Sensitivity and Specificity of Tilt Test in Patients with Syncope of Unknown Cause
pp 389-395
DOI:
https://doi.org/10.7775/rac.v62i4.3536Keywords:
Syncope, Diagnosis, Tilt TestAbstract
Background
When using tilt test to detect neurocardiogenic syncope, its sensitivity, specificity and methodology are still under discussion. Aim of the study 1) To evaluate the incidence of positive tilt test and characteristics of responses, both in patients with syncope of unknown cause and in a control group. 2) To correlate the positiveness with different clinical variables and hemodynamic parameters observed during the study.
Material and method
Ninety five patients with syncope and 25 healthy volunteers were studied. The tilt test was considered positive when blood pressure decreased more than 30 mmHg. Responses were defined as vasovagal or vasodepressing according to the behavior of the heart rate. The relationship between tilt test positiveness and age, gender, number of episodes (total and over the last 2 months), interval since the last episode, onset of symptoms, suspicion of vasovagal etiology, basal blood pressure and heart rate (basal, maximal during tilt test and percentage of increase) were evaluated with uni and multivariate analysis.
Results
Forty four patients (46.3%) had a positive tilt test.The response was vasovagal in 77 %of cases, 22 % vasodepressing and 5 % intermediate.

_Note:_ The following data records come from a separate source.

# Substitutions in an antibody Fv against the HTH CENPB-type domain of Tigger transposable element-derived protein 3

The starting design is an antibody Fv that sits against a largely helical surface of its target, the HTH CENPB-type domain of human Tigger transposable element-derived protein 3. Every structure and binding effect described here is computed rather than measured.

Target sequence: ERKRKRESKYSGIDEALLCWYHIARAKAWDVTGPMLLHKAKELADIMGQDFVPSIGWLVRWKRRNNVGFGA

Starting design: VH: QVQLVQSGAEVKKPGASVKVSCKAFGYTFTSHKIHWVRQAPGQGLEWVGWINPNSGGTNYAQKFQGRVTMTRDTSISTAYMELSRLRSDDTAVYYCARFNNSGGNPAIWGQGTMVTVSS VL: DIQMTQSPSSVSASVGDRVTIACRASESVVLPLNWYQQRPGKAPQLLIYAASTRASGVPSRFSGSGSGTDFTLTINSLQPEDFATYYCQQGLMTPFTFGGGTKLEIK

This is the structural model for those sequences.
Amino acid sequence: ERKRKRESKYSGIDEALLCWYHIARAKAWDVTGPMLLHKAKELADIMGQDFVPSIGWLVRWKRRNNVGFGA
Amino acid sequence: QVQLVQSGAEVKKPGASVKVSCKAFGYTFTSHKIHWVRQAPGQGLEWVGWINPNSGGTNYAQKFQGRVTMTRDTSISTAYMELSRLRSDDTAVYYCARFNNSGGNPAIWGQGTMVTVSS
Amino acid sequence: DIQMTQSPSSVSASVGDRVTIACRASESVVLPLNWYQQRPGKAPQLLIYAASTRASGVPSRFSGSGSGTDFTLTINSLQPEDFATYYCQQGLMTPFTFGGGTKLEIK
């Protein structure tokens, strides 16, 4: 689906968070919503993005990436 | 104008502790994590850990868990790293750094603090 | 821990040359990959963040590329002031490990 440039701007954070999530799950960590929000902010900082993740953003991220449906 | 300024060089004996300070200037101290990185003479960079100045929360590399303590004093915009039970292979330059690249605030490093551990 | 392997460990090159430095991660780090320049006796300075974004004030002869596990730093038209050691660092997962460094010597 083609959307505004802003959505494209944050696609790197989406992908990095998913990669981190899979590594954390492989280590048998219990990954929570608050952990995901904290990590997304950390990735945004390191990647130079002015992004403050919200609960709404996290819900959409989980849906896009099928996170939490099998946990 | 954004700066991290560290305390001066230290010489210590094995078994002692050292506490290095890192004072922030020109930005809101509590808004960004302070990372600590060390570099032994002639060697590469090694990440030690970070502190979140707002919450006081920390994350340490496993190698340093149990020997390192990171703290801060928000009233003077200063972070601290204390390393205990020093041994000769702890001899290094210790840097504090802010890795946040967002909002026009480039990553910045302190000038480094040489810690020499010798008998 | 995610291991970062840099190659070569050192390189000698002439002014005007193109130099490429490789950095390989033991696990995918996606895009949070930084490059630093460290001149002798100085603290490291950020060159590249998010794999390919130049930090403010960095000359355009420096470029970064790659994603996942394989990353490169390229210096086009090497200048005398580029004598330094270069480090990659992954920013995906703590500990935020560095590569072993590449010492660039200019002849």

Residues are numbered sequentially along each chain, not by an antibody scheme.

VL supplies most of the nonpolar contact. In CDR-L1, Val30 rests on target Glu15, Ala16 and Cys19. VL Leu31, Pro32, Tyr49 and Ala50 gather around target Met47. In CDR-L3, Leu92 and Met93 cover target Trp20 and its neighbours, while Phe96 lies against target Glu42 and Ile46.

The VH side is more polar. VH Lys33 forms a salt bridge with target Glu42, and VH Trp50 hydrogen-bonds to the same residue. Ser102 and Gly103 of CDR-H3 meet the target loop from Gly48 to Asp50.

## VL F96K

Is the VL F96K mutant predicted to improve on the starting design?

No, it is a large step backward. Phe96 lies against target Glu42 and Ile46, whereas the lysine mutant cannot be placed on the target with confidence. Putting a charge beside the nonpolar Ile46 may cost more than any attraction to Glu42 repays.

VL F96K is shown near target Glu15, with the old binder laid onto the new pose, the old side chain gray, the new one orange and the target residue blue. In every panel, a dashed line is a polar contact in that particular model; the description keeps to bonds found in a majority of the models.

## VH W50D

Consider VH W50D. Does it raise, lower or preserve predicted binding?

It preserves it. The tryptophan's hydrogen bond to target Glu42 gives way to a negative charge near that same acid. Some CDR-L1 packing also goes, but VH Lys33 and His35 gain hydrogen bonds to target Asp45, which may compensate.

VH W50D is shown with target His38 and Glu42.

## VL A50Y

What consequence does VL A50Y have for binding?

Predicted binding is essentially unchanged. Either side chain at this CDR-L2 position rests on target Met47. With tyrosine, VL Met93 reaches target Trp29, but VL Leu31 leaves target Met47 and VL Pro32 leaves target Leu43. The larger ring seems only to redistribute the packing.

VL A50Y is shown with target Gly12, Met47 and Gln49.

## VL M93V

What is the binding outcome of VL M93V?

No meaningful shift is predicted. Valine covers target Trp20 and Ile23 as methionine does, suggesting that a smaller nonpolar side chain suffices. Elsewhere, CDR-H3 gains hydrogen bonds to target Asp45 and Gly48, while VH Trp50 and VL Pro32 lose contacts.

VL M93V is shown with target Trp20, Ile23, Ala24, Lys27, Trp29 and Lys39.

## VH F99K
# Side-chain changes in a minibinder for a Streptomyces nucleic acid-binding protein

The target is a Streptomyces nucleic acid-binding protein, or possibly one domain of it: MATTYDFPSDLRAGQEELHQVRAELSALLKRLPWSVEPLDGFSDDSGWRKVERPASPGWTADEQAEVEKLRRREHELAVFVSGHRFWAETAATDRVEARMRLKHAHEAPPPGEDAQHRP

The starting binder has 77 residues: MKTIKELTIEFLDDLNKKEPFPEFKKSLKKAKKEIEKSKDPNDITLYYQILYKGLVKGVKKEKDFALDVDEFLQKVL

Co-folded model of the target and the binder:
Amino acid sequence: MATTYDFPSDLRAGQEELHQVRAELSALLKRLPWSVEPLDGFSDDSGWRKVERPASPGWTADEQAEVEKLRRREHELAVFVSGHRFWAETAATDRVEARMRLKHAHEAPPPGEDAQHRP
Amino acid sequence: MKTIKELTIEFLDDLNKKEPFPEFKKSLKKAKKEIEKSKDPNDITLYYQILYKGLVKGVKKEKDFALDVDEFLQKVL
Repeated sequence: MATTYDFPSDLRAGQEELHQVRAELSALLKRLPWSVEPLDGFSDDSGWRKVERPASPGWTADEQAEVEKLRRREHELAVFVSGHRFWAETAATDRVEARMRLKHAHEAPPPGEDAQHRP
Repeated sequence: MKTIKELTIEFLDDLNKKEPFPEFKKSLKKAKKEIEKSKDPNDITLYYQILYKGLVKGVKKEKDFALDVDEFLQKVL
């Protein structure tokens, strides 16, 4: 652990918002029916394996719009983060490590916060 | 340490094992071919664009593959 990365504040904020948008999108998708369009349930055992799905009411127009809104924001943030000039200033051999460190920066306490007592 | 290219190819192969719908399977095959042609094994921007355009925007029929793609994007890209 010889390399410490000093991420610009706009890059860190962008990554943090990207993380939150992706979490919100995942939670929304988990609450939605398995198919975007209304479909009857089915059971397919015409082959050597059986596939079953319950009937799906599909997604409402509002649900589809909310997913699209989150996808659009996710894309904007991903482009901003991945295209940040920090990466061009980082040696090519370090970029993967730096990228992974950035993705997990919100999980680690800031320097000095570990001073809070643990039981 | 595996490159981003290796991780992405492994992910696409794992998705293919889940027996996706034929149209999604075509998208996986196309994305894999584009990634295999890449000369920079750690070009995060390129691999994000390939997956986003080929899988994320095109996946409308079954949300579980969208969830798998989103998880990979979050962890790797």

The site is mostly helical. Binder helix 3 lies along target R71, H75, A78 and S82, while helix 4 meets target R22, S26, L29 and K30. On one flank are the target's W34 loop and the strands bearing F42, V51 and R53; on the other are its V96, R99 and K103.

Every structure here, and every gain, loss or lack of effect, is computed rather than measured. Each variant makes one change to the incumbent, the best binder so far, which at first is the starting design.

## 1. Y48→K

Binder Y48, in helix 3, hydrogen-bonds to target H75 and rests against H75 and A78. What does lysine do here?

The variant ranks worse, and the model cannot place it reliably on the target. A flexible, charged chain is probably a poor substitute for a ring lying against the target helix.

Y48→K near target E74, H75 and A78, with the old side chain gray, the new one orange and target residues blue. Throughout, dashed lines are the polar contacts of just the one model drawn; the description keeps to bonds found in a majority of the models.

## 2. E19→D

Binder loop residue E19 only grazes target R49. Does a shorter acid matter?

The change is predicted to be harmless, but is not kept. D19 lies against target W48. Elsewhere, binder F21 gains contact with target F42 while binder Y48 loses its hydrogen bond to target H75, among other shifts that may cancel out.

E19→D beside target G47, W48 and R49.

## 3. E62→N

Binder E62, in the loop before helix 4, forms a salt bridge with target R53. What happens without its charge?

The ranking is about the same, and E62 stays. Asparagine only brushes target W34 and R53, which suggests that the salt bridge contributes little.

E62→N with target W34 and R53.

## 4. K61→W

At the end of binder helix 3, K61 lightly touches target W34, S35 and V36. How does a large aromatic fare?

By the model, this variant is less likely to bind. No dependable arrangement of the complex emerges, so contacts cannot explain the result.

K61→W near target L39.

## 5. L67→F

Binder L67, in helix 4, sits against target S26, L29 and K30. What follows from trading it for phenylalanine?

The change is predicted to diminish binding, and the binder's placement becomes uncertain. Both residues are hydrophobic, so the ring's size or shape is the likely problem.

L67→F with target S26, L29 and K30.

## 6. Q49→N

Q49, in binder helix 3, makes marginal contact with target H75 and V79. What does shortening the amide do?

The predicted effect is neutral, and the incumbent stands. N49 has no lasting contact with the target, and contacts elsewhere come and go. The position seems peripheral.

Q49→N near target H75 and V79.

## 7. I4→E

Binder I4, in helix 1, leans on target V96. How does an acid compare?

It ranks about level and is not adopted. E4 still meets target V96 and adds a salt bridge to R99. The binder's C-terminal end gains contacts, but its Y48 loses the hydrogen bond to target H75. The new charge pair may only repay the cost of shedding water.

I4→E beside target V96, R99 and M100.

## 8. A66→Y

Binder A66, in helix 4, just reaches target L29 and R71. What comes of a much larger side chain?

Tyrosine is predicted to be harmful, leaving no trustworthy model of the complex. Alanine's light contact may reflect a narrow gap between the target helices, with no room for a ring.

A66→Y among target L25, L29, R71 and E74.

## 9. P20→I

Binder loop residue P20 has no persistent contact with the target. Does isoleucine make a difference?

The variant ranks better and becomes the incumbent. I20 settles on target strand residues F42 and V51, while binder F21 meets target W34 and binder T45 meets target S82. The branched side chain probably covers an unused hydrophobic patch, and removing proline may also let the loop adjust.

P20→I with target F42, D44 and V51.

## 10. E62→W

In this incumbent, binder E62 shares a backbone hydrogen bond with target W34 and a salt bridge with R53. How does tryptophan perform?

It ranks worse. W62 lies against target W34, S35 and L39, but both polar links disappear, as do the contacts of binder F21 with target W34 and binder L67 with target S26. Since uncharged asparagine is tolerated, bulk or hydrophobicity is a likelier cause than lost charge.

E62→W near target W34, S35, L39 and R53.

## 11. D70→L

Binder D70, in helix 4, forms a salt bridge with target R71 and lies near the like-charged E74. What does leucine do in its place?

Syncope was observed at 26 minutes (average). Only 63% of positive tilt test occurred before 30 minutes. In the multivariate analysis, younger age and lower diastolic blood pressure showed correlation with tilt test positiveness. Three out of 25controls (12%) had a pathologic tilt test.
Conclusions
1) The incidence of positive tilt test in patients with syncope of unknown cause was relatively low. 2) Positiveness was more frequent in younger patients. 3) Vasovagal is the most frequent type of response. 4) The number of patients with pathologic tilt test after 30 minutes justifies the prolongation of the test.